Source records
------------------------------------------------
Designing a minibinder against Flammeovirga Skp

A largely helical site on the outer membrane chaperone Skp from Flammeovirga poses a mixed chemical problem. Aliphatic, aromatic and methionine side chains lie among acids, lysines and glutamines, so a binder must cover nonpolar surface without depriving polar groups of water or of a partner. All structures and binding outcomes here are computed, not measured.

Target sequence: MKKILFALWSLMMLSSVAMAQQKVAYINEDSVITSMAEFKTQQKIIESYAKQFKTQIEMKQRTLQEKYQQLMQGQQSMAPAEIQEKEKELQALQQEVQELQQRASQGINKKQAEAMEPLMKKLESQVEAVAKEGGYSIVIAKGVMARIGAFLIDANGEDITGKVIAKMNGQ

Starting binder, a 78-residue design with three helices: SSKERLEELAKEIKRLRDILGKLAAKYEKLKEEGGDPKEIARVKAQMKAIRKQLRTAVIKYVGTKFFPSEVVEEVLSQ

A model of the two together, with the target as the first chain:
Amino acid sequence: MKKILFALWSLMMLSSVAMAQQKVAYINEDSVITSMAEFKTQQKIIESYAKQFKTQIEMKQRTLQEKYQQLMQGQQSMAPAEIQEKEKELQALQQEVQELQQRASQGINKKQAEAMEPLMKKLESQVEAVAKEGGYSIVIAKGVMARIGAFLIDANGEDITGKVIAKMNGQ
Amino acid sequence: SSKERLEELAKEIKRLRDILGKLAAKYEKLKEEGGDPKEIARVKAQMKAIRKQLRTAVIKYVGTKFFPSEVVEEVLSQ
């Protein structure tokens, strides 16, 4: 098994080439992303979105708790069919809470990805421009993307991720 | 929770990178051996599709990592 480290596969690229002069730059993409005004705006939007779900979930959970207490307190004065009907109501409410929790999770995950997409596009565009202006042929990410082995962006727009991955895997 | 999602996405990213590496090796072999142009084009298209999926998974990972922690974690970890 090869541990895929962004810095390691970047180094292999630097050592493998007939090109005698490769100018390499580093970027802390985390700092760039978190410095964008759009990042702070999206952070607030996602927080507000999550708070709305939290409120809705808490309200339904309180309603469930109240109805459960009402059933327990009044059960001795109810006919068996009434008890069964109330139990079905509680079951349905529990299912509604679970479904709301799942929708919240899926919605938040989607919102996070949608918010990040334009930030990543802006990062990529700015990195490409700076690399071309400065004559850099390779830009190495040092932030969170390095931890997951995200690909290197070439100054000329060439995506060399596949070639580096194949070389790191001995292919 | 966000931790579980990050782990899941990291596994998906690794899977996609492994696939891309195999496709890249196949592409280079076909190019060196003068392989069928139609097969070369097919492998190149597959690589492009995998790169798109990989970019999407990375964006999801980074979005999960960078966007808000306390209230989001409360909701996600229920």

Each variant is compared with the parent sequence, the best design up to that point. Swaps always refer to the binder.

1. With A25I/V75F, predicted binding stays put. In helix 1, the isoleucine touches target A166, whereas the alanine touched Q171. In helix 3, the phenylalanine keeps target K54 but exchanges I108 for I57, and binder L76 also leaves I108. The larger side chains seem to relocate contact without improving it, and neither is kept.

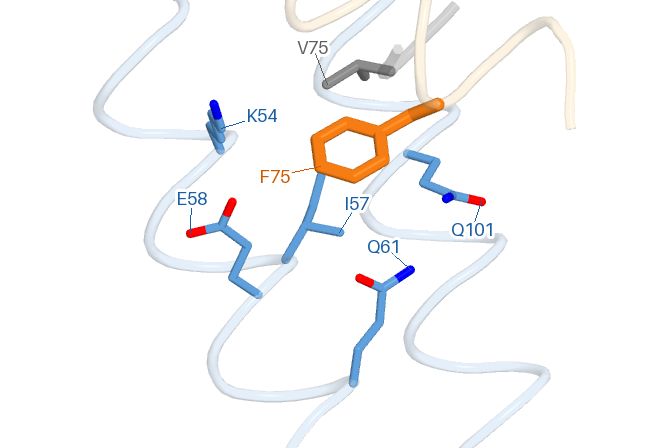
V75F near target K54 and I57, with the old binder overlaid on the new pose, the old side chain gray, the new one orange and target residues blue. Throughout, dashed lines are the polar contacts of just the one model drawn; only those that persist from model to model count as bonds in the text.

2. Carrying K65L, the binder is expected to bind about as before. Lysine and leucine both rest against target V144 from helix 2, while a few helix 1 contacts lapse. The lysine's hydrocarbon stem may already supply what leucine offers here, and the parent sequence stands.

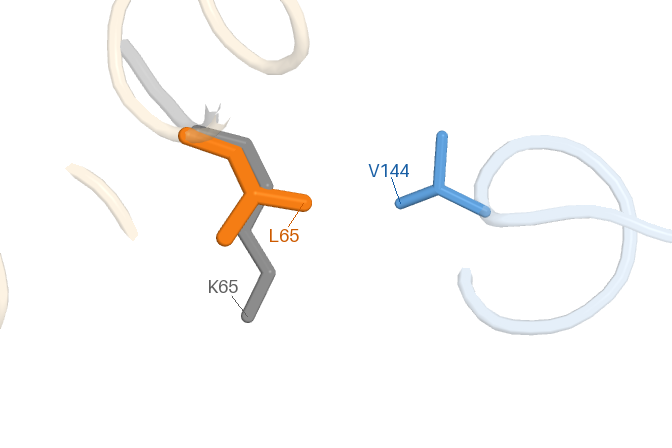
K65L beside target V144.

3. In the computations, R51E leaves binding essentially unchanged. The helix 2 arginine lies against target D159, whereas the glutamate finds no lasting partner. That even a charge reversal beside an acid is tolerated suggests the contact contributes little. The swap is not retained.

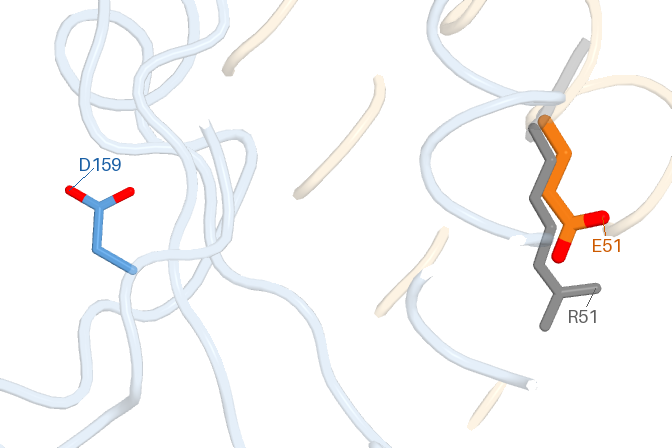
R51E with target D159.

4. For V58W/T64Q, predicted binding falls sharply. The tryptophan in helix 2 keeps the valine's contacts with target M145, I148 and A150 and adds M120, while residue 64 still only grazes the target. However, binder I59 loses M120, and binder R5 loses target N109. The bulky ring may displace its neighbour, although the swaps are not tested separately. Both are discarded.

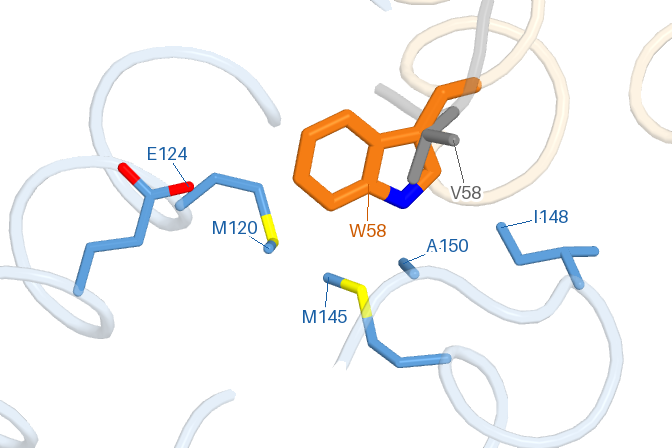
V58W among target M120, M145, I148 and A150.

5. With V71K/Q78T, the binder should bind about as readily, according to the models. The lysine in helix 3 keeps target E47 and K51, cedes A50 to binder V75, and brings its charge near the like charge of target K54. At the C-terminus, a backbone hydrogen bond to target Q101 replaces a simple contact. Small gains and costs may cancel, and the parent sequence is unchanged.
------------------------------------------------
▶ **Brief**:
From the first line to the last, retype the entries above exactly, minus the pictures.

▶ **Exercise response**:
Designing a minibinder against Flammeovirga Skp

A largely helical site on the outer membrane chaperone Skp from Flammeovirga poses a mixed chemical problem. Aliphatic, aromatic and methionine side chains lie among acids, lysines and glutamines, so a binder must cover nonpolar surface without depriving polar groups of water or of a partner. All structures and binding outcomes here are computed, not measured.

Target sequence: MKKILFALWSLMMLSSVAMAQQKVAYINEDSVITSMAEFKTQQKIIESYAKQFKTQIEMKQRTLQEKYQQLMQGQQSMAPAEIQEKEKELQALQQEVQELQQRASQGINKKQAEAMEPLMKKLESQVEAVAKEGGYSIVIAKGVMARIGAFLIDANGEDITGKVIAKMNGQ

Starting binder, a 78-residue design with three helices: SSKERLEELAKEIKRLRDILGKLAAKYEKLKEEGGDPKEIARVKAQMKAIRKQLRTAVIKYVGTKFFPSEVVEEVLSQ

A model of the two together, with the target as the first chain:
Amino acid sequence: MKKILFALWSLMMLSSVAMAQQKVAYINEDSVITSMAEFKTQQKIIESYAKQFKTQIEMKQRTLQEKYQQLMQGQQSMAPAEIQEKEKELQALQQEVQELQQRASQGINKKQAEAMEPLMKKLESQVEAVAKEGGYSIVIAKGVMARIGAFLIDANGEDITGKVIAKMNGQ
Amino acid sequence: SSKERLEELAKEIKRLRDILGKLAAKYEKLKEEGGDPKEIARVKAQMKAIRKQLRTAVIKYVGTKFFPSEVVEEVLSQ
């Protein structure tokens, strides 16, 4: 098994080439992303979105708790069919809470990805421009993307991720 | 929770990178051996599709990592 480290596969690229002069730059993409005004705006939007779900979930959970207490307190004065009907109501409410929790999770995950997409596009565009202006042929990410082995962006727009991955895997 | 999602996405990213590496090796072999142009084009298209999926998974990972922690974690970890 090869541990895929962004810095390691970047180094292999630097050592493998007939090109005698490769100018390499580093970027802390985390700092760039978190410095964008759009990042702070999206952070607030996602927080507000999550708070709305939290409120809705808490309200339904309180309603469930109240109805459960009402059933327990009044059960001795109810006919068996009434008890069964109330139990079905509680079951349905529990299912509604679970479904709301799942929708919240899926919605938040989607919102996070949608918010990040334009930030990543802006990062990529700015990195490409700076690399071309400065004559850099390779830009190495040092932030969170390095931890997951995200690909290197070439100054000329060439995506060399596949070639580096194949070389790191001995292919 | 966000931790579980990050782990899941990291596994998906690794899977996609492994696939891309195999496709890249196949592409280079076909190019060196003068392989069928139609097969070369097919492998190149597959690589492009995998790169798109990989970019999407990375964006999801980074979005999960960078966007808000306390209230989001409360909701996600229920």

Each variant is compared with the parent sequence, the best design up to that point. Swaps always refer to the binder.

1. With A25I/V75F, predicted binding stays put. In helix 1, the isoleucine touches target A166, whereas the alanine touched Q171. In helix 3, the phenylalanine keeps target K54 but exchanges I108 for I57, and binder L76 also leaves I108. The larger side chains seem to relocate contact without improving it, and neither is kept.

V75F near target K54 and I57, with the old binder overlaid on the new pose, the old side chain gray, the new one orange and target residues blue. Throughout, dashed lines are the polar contacts of just the one model drawn; only those that persist from model to model count as bonds in the text.

2. Carrying K65L, the binder is expected to bind about as before. Lysine and leucine both rest against target V144 from helix 2, while a few helix 1 contacts lapse. The lysine's hydrocarbon stem may already supply what leucine offers here, and the parent sequence stands.

K65L beside target V144.

3. In the computations, R51E leaves binding essentially unchanged. The helix 2 arginine lies against target D159, whereas the glutamate finds no lasting partner. That even a charge reversal beside an acid is tolerated suggests the contact contributes little. The swap is not retained.

R51E with target D159.

4. For V58W/T64Q, predicted binding falls sharply. The tryptophan in helix 2 keeps the valine's contacts with target M145, I148 and A150 and adds M120, while residue 64 still only grazes the target. However, binder I59 loses M120, and binder R5 loses target N109. The bulky ring may displace its neighbour, although the swaps are not tested separately. Both are discarded.

V58W among target M120, M145, I148 and A150.

5. With V71K/Q78T, the binder should bind about as readily, according to the models. The lysine in helix 3 keeps target E47 and K51, cedes A50 to binder V75, and brings its charge near the like charge of target K54. At the C-terminus, a backbone hydrogen bond to target Q101 replaces a simple contact. Small gains and costs may cancel, and the parent sequence is unchanged.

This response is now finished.